Saturday, November 17, 2007

Lord Mayor of Belfast supports racist march

In any other city in the UK the prospect of a racist march through an area with a significant ethnic minority population would have provoked widespread condemnation. But not in Belfast. Here the Lord Mayor, whose role is supposedly to offer civic leadership, actually voices support for it.

This was the response of the UUP’s Jim Rodgers to the Parades Commission determination that a loyalist march against the north’s sole MLA from an ethnic minority background (the Alliance Party’s Anna Lo) could not proceed along Donegall Pass. The origins of the march lie in a complaint the MLA made on behalf of a constituent who was held up by a band parade on her way to work at the Ulster Hospital. Anna Lo was provided with the name and address of the parade organiser by the PSNI and sent him a letter outlining her constituent’s concerns. In response, George Spence of the Pride of the Raven FB issued a press release to the local media condemning her and announcing that loyalists planned to stage a protest march through the city centre and part of south Belfast. The route of the march was to include the Donegall Pass area in which a significant number of the city’s Chinese population live and work.

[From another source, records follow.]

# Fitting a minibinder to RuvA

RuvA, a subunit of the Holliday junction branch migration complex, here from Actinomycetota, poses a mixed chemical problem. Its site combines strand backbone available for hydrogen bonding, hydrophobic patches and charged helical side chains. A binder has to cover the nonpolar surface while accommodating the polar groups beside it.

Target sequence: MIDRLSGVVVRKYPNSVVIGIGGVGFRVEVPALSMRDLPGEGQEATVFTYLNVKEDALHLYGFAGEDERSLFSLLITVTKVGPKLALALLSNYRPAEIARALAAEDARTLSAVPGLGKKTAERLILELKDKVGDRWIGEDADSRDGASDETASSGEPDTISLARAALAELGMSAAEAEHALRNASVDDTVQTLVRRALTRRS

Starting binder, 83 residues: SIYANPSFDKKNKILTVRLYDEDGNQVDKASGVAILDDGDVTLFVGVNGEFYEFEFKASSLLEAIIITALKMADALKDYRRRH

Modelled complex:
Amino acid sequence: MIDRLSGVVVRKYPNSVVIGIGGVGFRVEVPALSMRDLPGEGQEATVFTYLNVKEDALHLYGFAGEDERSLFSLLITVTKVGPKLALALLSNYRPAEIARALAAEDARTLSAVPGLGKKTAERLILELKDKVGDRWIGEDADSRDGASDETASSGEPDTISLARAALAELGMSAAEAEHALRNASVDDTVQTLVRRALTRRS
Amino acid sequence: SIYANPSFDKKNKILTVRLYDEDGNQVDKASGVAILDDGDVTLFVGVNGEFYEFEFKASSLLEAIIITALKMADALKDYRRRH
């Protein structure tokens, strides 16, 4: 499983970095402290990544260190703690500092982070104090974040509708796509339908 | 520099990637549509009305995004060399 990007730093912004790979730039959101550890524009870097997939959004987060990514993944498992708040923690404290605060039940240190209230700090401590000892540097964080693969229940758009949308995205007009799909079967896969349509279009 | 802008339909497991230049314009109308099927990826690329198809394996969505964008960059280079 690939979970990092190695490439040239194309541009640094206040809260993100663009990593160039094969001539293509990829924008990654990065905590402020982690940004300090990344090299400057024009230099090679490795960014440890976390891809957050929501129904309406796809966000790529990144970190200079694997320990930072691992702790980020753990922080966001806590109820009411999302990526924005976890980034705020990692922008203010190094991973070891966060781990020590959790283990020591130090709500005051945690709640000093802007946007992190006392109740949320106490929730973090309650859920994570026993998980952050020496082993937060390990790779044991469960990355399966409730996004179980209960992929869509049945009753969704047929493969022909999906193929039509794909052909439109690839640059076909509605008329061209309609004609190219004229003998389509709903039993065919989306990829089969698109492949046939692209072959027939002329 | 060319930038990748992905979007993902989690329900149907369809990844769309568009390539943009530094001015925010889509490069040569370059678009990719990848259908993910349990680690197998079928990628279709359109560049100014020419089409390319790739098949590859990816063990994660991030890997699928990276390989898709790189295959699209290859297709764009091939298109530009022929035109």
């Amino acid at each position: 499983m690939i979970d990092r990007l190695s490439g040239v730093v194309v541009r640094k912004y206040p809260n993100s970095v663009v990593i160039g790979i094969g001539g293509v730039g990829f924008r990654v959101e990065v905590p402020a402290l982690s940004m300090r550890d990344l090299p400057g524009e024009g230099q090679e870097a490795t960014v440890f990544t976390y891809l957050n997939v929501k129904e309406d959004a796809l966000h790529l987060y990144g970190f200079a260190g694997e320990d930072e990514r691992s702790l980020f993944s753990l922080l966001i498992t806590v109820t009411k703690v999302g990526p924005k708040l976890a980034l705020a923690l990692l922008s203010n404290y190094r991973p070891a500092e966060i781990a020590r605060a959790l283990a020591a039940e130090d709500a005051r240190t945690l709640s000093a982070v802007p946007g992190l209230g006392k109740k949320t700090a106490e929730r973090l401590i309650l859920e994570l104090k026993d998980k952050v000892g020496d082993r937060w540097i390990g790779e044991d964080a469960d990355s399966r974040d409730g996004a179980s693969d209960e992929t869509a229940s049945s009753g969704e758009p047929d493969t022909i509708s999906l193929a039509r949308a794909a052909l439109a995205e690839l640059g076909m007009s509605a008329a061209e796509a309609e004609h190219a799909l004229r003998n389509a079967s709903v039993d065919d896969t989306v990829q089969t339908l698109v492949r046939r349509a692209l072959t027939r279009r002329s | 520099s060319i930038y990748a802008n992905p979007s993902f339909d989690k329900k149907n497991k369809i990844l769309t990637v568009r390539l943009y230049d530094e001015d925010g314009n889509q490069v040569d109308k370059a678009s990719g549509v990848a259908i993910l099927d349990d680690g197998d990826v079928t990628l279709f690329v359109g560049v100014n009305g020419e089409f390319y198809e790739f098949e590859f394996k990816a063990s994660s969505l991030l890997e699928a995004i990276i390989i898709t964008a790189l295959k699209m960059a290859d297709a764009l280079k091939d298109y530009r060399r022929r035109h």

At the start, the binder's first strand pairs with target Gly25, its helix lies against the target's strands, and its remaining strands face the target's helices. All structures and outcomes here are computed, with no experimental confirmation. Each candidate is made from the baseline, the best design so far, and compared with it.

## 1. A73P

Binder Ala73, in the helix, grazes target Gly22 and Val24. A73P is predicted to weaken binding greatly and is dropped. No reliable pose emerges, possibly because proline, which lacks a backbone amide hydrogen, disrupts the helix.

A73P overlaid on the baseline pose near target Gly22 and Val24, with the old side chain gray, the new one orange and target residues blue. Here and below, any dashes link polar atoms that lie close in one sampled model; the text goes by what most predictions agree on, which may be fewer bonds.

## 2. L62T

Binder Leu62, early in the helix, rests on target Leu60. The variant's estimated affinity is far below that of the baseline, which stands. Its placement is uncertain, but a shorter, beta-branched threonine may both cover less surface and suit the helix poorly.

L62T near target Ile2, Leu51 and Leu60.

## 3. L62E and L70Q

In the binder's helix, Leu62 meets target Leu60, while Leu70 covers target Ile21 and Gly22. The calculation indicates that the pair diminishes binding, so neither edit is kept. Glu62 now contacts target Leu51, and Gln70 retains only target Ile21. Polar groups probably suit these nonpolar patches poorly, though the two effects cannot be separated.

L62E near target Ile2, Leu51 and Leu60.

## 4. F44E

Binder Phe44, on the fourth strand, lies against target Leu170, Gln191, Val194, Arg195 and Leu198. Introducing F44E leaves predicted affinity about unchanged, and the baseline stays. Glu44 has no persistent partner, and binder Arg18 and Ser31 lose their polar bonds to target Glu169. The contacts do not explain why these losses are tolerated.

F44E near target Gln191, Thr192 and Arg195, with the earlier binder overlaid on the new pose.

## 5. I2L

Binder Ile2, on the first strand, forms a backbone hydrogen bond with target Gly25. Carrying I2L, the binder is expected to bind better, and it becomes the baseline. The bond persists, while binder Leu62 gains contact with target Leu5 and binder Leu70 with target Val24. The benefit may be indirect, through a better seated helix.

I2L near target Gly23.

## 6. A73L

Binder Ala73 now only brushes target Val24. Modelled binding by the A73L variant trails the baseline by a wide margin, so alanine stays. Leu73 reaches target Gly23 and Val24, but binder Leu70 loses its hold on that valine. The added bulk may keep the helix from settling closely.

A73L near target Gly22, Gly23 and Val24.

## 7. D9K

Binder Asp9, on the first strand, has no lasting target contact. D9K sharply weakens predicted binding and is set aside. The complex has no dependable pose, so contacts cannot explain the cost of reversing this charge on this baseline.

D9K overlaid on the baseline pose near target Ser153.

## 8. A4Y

The organisers denied there was any connection between Anna Lo being Chinese and their march taking this route. A claim that many bandsmen enjoyed a Chinese meal was offered as evidence of their anti-racist credentials. However, an examination of the facts demonstrates clearly the racist motivation of the march. There is no link between Doneagll Pass and the incident that provoked the initial complaint. That happened in east Belfast; also the name and address of the parade organiser were provided by police at Strandtown PSNI station in east Belfast. The organisers also claimed that they thought Anna Lo had her office in Donegall Pass. But this is wrong. The Chinese Welfare Association, for which Lo had worked before being elected, had an office there in the past but moved a number of years ago. That the organisers should think of targeting such an organisation is more evidence of their racist intent. The only reason to route a march through Donegall Pass is to intimidate the Chinese population who live and work there. They were going to pay the price for Anna Lo daring to question a loyalist display of sectarian supremacy.

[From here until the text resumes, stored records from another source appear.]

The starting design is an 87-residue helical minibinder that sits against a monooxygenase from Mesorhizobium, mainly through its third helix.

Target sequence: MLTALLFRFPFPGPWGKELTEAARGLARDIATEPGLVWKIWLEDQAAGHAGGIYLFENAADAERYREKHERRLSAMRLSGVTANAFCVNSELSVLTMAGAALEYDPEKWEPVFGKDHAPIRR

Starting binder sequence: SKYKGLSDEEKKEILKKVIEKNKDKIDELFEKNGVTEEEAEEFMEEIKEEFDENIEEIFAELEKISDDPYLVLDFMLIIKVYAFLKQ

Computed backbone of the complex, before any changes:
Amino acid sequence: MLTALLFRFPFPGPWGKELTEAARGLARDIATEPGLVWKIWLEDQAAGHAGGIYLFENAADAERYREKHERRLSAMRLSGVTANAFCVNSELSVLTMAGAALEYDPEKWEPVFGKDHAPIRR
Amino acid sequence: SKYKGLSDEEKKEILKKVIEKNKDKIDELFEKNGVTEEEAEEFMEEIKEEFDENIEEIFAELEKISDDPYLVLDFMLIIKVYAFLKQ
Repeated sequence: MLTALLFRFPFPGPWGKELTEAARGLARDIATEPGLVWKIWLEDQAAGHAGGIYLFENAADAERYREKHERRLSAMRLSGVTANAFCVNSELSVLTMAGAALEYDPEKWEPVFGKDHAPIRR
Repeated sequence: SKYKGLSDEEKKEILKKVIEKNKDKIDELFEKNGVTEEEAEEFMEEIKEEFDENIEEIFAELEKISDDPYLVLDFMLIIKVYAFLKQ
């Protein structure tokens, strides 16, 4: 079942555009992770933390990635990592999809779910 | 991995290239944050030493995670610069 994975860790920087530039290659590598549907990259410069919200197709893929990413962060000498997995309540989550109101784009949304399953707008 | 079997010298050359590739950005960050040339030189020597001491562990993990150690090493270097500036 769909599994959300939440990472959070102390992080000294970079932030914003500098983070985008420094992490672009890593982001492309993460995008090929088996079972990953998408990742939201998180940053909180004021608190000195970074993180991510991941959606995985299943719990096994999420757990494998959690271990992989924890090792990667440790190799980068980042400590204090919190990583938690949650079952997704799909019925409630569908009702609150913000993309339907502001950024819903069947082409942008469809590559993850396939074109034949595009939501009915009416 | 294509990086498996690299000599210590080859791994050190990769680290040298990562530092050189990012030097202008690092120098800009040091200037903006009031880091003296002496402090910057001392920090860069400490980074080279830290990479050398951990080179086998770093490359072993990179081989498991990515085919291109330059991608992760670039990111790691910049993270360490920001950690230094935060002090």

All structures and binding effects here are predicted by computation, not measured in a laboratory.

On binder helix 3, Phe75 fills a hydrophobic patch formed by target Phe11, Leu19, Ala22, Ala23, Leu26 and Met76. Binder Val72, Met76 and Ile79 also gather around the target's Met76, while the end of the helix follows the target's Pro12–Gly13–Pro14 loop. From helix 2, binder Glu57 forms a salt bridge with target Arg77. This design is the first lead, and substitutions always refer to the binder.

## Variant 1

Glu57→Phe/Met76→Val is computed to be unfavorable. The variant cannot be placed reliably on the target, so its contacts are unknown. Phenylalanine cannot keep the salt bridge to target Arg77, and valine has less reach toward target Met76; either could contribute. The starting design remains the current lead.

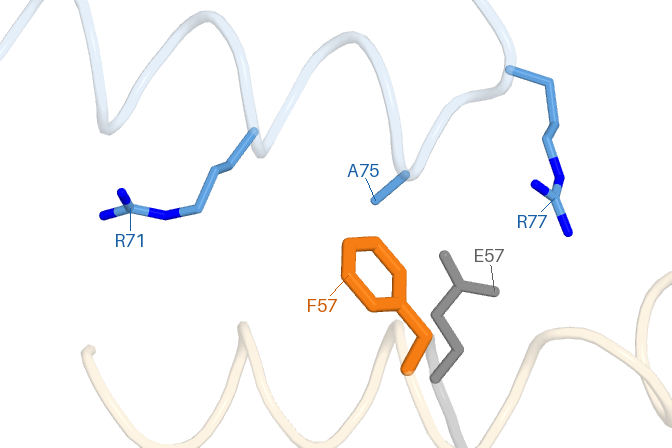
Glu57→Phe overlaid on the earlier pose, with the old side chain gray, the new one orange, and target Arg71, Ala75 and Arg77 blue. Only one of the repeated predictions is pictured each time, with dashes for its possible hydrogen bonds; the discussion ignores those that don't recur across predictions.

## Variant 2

Of course the racists themselves recognised this straight away. That is why the march won the fulsome endorsement of the BNP; an endorsement the organisers did not reject. The unionists also recognise this. However, they frame their prejudices in terms of community rights. While they do not overtly endorse racism, they defend loyalists “right” to march and to intimidate anyone who dares challenge them. Jim Rodgers could therefore ring his hands over the “big disappointment” of the Parades Commission decision and assure everyone that the organisers of the parade were “very respectable” and not “trying to cause offence”. He even offered some friendly advice to the organisers, urging them to move the parade to after Christmas so as not to disrupt the business of city centre traders. Obviously, the Lord Mayor is more concerned with the profits of high street stores than the victims of racist intimidation.

While this episode is sickening it is not unique. Over the last number of years loyalists have regularly engaged in acts of racist violence and intimidation, always accompanied by justifications from unionists. However, because of the imperatives of the peace process which demand that every prejudice be accepted as some form legitimate community expression, racism goes largely unchallenged.

Saturday, November 10, 2007

Welcome

Welcome to the Socialist Democracy blog. It will offer commentary from a socialist perspective on Irish society and politics. The articles on this blog will be shorter than those on our website and will be updated on a more regular basis. However, like our website, the articles posted will reflect the viewpoint of our organisation. We hope than our readers will take advantage of the interactive features of the blog format and post their own comments on what appears.